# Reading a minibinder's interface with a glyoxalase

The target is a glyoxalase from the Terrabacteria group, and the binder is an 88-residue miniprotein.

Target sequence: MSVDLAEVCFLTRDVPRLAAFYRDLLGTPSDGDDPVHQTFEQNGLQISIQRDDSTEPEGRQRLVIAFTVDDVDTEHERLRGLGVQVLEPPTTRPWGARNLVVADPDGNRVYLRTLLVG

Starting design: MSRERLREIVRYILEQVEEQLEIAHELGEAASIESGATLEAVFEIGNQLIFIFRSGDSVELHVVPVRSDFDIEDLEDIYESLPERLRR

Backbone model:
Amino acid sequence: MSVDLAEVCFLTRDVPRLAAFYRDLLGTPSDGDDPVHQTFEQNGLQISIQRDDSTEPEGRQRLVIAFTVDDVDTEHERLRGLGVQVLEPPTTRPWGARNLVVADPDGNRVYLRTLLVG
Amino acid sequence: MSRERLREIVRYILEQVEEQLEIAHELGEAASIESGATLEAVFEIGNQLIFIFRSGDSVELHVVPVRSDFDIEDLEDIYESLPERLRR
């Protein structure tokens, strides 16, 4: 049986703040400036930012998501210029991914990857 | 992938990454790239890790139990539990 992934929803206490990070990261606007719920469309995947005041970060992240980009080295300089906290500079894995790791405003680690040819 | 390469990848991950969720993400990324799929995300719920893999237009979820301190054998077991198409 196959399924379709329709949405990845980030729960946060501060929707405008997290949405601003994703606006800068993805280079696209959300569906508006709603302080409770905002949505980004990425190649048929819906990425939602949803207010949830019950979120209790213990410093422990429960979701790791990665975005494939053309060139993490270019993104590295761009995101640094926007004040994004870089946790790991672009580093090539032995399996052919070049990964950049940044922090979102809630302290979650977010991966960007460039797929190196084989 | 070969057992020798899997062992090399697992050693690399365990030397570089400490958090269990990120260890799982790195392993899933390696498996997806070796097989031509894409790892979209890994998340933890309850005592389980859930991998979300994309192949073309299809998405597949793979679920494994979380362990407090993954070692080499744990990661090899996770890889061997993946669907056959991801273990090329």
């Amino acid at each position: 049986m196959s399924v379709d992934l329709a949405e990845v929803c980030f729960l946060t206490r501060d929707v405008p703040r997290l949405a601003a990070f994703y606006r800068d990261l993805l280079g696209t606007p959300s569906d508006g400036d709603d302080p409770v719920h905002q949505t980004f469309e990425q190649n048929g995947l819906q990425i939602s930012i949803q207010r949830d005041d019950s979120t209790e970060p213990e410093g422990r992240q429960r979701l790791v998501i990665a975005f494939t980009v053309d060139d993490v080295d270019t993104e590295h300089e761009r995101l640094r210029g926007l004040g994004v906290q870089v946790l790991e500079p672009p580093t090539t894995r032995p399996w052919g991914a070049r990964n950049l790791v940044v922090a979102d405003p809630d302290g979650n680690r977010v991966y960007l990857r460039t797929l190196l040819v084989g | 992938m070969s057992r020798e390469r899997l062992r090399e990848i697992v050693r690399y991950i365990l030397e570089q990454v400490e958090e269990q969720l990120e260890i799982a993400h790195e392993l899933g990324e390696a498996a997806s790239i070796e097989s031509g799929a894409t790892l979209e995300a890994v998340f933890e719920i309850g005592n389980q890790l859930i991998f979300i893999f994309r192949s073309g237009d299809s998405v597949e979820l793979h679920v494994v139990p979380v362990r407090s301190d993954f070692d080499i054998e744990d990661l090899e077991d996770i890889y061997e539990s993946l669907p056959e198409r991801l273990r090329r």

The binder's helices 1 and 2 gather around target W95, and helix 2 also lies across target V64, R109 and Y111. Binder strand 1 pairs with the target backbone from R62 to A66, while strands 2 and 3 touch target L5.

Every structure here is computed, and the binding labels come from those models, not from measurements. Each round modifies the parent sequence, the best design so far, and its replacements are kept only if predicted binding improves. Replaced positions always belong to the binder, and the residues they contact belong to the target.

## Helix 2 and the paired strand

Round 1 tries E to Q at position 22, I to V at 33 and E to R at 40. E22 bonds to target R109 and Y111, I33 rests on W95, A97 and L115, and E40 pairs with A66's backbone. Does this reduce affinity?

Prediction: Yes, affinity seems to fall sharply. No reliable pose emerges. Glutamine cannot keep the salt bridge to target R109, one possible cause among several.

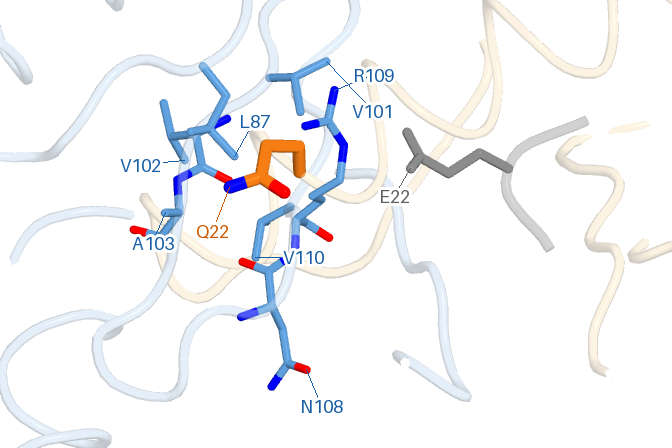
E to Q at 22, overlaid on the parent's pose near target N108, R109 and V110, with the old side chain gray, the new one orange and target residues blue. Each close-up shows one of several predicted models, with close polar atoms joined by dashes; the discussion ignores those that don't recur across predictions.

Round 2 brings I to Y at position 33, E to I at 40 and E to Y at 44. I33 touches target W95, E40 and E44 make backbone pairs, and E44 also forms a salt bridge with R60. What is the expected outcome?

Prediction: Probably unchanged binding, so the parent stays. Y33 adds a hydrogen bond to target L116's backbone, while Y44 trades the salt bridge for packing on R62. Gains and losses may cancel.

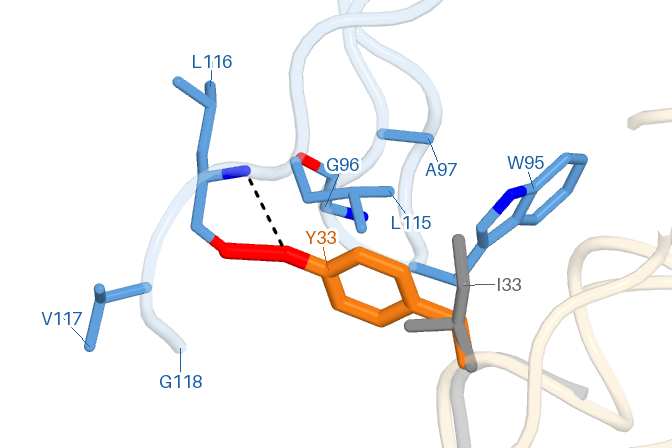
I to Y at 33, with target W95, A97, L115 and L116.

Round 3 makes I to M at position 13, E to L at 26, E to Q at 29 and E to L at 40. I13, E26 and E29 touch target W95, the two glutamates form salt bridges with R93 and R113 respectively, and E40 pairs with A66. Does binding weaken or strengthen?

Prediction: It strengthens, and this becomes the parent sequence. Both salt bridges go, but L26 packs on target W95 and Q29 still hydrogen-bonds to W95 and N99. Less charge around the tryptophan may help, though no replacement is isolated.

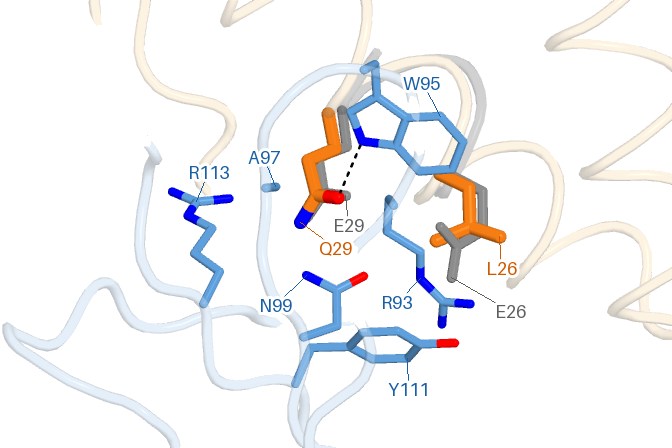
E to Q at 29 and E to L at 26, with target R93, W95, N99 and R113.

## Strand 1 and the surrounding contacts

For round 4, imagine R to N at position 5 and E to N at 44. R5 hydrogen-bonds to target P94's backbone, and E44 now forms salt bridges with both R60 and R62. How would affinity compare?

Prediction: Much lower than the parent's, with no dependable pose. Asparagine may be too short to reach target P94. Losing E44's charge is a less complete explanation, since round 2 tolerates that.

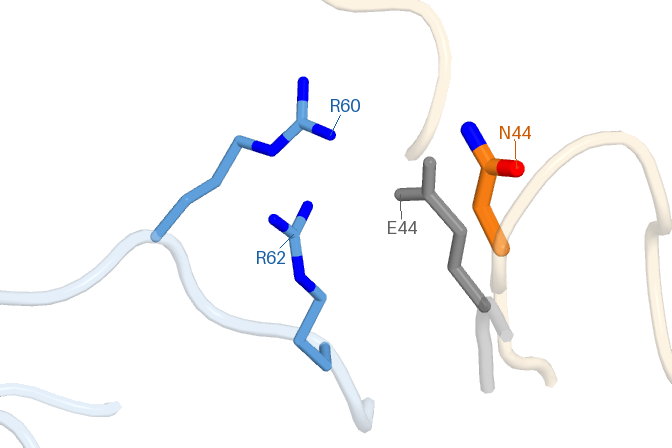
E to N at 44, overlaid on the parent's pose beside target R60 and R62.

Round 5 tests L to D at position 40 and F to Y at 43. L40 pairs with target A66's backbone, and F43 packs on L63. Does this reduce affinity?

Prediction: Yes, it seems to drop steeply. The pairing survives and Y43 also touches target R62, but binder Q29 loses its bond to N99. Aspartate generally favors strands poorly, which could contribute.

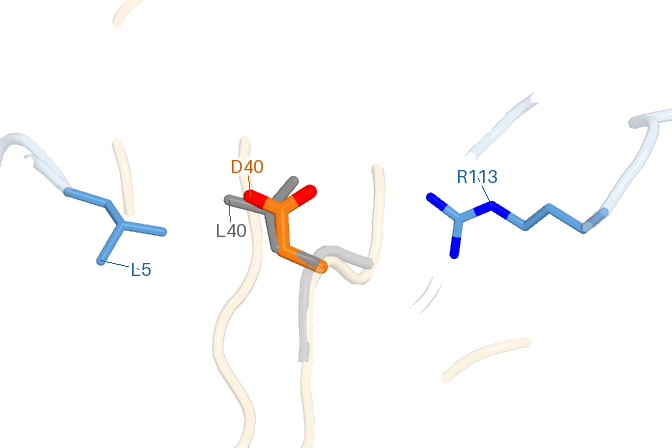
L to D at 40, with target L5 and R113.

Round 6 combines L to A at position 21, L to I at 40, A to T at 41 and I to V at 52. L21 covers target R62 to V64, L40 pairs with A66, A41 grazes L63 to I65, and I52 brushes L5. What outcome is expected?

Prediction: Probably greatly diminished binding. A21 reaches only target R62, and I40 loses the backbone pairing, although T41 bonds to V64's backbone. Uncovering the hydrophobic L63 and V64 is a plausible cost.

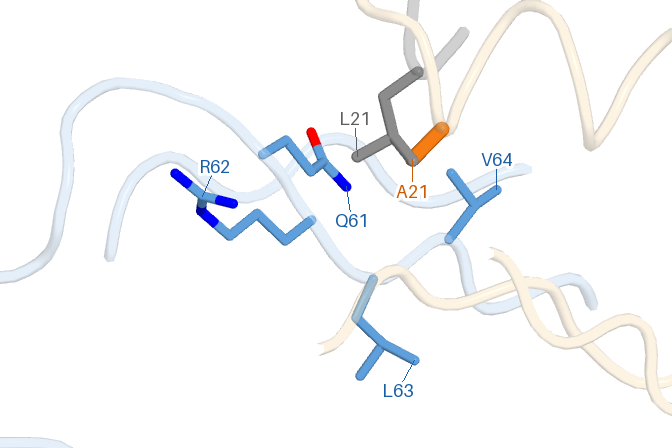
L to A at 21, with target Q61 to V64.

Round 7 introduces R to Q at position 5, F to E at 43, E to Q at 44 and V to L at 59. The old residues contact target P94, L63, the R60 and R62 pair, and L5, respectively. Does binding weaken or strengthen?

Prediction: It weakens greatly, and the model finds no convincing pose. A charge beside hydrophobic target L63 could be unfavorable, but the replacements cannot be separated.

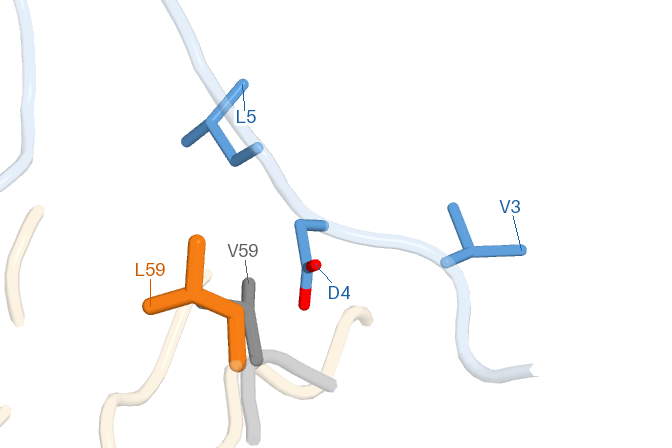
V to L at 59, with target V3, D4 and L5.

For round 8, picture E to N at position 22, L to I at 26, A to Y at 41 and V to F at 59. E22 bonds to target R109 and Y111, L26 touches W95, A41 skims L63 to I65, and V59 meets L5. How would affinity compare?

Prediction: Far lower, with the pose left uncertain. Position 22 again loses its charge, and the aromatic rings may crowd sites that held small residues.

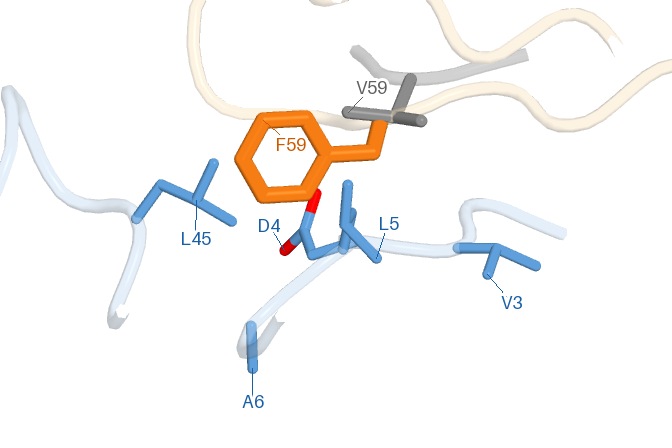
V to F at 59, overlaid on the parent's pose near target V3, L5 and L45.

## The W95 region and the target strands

==

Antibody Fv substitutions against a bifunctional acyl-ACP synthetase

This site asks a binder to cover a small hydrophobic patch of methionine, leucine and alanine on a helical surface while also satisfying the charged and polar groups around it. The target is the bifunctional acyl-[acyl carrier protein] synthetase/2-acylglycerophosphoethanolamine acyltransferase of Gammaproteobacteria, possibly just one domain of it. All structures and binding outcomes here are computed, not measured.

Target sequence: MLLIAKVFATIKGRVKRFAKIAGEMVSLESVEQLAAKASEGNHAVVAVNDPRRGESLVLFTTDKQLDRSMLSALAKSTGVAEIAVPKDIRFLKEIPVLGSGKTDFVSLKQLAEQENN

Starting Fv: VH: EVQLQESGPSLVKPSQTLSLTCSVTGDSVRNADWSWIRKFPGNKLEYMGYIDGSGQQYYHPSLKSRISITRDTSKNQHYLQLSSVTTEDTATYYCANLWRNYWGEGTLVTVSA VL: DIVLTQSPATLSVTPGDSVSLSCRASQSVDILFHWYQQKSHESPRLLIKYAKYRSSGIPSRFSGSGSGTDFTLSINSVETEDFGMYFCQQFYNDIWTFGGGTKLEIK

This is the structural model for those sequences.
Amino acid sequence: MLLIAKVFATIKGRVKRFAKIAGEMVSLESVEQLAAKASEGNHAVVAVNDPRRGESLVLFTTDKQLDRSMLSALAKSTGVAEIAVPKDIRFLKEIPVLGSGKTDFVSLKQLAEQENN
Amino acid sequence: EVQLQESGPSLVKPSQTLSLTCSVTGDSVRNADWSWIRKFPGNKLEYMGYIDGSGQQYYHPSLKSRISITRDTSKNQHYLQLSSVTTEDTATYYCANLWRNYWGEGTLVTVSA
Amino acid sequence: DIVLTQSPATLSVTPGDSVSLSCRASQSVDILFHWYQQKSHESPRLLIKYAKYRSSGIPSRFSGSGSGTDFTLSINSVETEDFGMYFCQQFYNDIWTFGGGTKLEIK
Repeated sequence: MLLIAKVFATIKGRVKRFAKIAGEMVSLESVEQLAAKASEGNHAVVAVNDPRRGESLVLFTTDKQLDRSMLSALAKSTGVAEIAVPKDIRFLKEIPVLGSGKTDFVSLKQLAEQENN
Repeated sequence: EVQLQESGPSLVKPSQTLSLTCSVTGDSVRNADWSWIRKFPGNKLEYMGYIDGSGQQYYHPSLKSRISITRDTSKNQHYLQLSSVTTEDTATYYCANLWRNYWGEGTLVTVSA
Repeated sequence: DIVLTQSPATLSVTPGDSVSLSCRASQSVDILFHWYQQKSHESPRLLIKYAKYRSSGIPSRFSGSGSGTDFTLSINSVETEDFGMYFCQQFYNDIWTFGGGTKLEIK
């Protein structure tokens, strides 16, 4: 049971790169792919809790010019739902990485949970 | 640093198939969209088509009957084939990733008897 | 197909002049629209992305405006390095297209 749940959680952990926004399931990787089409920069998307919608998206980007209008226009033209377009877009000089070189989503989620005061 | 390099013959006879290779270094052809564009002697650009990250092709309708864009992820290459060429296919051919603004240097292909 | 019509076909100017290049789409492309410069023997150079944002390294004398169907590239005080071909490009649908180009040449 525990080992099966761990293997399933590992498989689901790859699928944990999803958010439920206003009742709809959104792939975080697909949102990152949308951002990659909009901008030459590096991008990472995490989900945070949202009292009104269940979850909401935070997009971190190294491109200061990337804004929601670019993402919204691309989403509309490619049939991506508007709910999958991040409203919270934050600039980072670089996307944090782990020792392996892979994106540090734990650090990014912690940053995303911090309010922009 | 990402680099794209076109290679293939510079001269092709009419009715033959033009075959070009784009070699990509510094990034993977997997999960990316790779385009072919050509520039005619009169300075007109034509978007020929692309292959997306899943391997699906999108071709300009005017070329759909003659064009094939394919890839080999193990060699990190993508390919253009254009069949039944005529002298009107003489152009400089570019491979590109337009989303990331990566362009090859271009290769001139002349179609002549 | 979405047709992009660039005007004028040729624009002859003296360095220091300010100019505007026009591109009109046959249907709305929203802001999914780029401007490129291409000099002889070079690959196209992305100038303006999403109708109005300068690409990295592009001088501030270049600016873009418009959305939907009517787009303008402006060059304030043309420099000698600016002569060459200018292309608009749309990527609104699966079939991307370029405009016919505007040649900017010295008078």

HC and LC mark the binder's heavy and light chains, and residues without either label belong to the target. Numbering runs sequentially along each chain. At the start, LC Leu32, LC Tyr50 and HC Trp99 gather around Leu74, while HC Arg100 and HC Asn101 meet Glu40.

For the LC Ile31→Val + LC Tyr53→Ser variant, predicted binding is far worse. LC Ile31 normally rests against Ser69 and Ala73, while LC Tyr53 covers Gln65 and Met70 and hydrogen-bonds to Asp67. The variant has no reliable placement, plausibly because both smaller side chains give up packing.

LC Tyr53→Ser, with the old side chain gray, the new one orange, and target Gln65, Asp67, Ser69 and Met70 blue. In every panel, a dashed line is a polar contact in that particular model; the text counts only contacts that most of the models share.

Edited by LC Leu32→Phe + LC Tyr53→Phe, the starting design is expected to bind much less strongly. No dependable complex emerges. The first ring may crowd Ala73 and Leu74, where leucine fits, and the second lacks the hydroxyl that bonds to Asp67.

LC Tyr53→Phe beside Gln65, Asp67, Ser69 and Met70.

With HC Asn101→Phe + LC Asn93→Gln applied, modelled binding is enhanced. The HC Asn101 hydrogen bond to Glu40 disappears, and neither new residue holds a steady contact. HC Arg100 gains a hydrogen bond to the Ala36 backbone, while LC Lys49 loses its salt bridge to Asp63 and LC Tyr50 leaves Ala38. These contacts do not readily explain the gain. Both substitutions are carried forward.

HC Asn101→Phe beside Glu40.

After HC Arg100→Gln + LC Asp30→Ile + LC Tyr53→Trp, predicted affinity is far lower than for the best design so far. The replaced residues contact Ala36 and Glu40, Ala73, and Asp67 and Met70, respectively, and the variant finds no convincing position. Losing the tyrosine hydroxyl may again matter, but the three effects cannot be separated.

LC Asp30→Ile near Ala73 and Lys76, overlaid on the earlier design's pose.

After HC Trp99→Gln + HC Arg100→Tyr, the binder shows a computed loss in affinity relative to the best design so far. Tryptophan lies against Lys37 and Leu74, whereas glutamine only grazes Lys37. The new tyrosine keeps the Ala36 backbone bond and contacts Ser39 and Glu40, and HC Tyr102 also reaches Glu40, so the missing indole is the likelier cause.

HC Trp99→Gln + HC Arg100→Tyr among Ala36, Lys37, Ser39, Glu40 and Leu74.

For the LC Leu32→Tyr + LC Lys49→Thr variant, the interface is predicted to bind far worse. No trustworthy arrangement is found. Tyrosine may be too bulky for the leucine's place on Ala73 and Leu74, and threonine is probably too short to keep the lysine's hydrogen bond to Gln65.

==

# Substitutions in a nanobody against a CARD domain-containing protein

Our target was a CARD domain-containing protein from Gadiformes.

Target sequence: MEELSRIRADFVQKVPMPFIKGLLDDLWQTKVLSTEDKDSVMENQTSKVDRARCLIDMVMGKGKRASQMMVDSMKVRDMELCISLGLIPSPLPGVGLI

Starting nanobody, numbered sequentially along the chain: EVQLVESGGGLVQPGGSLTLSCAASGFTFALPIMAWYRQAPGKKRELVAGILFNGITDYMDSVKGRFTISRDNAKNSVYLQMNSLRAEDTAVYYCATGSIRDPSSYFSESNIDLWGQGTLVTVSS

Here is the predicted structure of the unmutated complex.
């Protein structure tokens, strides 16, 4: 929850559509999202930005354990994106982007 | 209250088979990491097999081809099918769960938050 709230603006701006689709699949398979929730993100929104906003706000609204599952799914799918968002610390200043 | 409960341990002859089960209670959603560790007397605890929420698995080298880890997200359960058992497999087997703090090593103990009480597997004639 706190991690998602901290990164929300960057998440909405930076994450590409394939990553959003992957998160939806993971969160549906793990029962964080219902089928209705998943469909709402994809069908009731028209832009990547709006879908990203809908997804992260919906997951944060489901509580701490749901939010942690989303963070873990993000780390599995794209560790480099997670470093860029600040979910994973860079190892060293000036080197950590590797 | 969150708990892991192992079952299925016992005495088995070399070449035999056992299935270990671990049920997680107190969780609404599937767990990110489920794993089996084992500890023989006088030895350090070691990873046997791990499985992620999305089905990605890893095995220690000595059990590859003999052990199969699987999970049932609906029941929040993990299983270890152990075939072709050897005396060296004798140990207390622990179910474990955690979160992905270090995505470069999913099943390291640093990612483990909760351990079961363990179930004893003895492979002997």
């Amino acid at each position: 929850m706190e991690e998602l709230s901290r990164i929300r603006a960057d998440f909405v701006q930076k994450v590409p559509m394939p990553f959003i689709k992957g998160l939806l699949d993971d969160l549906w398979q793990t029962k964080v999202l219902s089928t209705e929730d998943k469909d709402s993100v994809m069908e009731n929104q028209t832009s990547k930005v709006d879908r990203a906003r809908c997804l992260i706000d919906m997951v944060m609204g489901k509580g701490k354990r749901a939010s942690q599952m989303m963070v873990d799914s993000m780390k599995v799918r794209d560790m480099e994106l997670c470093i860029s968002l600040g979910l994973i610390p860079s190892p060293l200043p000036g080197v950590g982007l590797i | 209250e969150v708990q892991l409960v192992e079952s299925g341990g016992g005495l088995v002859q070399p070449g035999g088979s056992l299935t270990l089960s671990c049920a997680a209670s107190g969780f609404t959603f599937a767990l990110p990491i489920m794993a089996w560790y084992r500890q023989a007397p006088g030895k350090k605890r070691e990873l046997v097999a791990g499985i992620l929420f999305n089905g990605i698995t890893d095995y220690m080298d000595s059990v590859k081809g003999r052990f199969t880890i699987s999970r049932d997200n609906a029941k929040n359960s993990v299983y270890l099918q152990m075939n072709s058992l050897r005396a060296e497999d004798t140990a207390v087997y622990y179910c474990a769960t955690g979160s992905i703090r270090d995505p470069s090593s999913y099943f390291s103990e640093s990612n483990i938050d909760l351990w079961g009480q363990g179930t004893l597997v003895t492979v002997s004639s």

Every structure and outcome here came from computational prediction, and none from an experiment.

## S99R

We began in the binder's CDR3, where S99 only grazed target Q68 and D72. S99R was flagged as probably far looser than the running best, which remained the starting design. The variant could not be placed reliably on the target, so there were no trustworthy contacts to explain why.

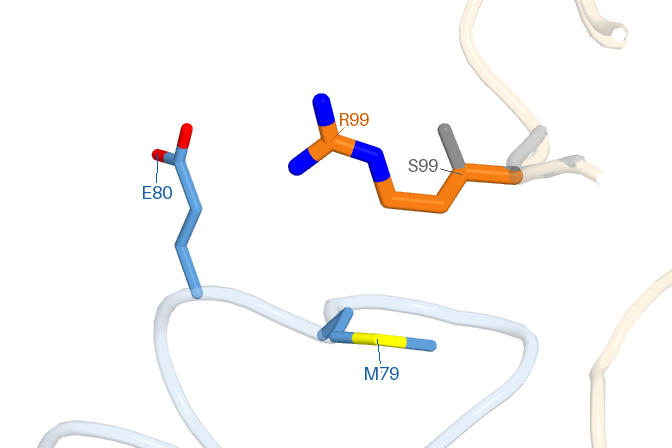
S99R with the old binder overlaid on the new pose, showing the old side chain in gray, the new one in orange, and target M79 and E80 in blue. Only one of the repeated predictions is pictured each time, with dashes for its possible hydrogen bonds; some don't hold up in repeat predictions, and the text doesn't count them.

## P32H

WORK REQUEST >> Given the word "strands", show every line of the records that contains it.

ANSWER BOX >>
The binder's helices 1 and 2 gather around target W95, and helix 2 also lies across target V64, R109 and Y111. Binder strand 1 pairs with the target backbone from R62 to A66, while strands 2 and 3 touch target L5.
Prediction: Yes, it seems to drop steeply. The pairing survives and Y43 also touches target R62, but binder Q29 loses its bond to N99. Aspartate generally favors strands poorly, which could contribute.
## The W95 region and the target strands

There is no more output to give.